What the task asks: Take the lines from the beginning of the data below through the line holding "Here is the" and return exactly those.

Records from a collection:

---

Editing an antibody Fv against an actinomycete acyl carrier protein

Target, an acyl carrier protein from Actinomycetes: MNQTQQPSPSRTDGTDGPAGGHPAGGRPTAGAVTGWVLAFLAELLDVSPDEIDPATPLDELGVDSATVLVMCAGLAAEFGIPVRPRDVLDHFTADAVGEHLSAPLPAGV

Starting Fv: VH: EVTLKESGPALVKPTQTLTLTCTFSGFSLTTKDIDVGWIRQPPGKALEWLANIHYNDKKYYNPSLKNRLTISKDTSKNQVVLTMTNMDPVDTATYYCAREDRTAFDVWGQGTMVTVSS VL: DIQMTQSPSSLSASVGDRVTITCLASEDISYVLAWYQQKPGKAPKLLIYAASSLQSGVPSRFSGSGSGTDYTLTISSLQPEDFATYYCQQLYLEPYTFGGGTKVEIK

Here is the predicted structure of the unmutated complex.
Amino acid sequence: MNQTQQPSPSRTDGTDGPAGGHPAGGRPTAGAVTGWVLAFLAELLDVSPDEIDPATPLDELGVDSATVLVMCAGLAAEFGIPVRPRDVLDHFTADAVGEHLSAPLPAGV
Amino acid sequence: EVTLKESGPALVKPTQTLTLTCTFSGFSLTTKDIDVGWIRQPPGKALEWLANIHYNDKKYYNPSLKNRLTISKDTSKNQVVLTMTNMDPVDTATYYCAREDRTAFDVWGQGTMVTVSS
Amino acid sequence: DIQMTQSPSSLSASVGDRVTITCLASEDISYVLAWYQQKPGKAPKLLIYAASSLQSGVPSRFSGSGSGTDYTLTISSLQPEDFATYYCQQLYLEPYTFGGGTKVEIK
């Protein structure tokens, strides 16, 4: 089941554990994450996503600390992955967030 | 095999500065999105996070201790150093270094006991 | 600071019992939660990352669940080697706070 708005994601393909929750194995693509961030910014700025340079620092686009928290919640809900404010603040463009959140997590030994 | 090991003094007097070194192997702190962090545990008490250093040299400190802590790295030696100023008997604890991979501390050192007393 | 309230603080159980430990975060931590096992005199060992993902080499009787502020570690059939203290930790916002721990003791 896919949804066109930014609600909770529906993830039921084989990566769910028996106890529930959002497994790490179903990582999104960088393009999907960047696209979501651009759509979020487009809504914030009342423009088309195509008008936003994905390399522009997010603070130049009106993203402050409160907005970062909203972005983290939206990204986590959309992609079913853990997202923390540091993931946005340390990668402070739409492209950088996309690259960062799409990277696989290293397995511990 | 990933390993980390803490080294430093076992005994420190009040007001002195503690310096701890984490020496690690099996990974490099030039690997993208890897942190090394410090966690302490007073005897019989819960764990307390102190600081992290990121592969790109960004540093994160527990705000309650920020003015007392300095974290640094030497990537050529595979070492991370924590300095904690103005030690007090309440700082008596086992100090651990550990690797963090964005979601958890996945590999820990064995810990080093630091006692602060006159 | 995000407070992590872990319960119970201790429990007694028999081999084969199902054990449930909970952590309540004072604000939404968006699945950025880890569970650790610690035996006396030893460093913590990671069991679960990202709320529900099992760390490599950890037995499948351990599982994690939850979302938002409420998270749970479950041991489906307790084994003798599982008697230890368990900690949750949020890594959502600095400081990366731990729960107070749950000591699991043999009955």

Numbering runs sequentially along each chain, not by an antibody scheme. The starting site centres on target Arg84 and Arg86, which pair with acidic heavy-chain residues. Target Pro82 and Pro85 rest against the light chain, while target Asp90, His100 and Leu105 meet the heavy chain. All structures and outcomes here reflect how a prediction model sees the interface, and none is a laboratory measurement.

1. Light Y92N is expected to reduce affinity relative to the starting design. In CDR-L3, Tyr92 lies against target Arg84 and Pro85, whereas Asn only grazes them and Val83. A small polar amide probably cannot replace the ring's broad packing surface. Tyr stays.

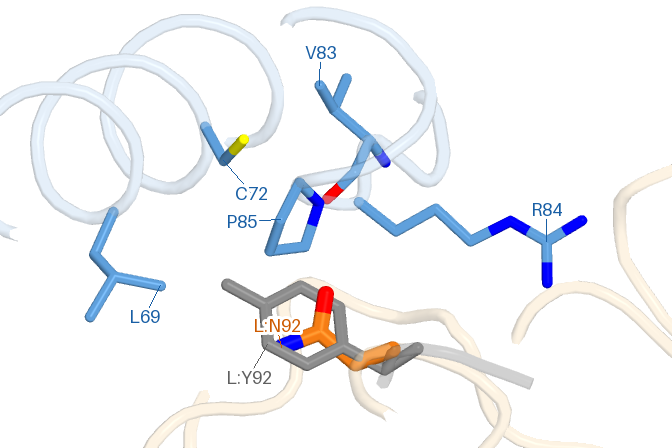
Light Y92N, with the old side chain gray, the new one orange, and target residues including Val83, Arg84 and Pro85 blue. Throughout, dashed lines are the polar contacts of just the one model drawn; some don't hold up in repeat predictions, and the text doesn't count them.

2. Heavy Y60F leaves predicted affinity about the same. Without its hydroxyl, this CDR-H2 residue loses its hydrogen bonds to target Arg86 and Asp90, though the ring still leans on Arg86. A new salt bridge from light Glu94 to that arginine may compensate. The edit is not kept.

---

Expected answer:
Editing an antibody Fv against an actinomycete acyl carrier protein

Target, an acyl carrier protein from Actinomycetes: MNQTQQPSPSRTDGTDGPAGGHPAGGRPTAGAVTGWVLAFLAELLDVSPDEIDPATPLDELGVDSATVLVMCAGLAAEFGIPVRPRDVLDHFTADAVGEHLSAPLPAGV

Starting Fv: VH: EVTLKESGPALVKPTQTLTLTCTFSGFSLTTKDIDVGWIRQPPGKALEWLANIHYNDKKYYNPSLKNRLTISKDTSKNQVVLTMTNMDPVDTATYYCAREDRTAFDVWGQGTMVTVSS VL: DIQMTQSPSSLSASVGDRVTITCLASEDISYVLAWYQQKPGKAPKLLIYAASSLQSGVPSRFSGSGSGTDYTLTISSLQPEDFATYYCQQLYLEPYTFGGGTKVEIK

Here is the predicted structure of the unmutated complex.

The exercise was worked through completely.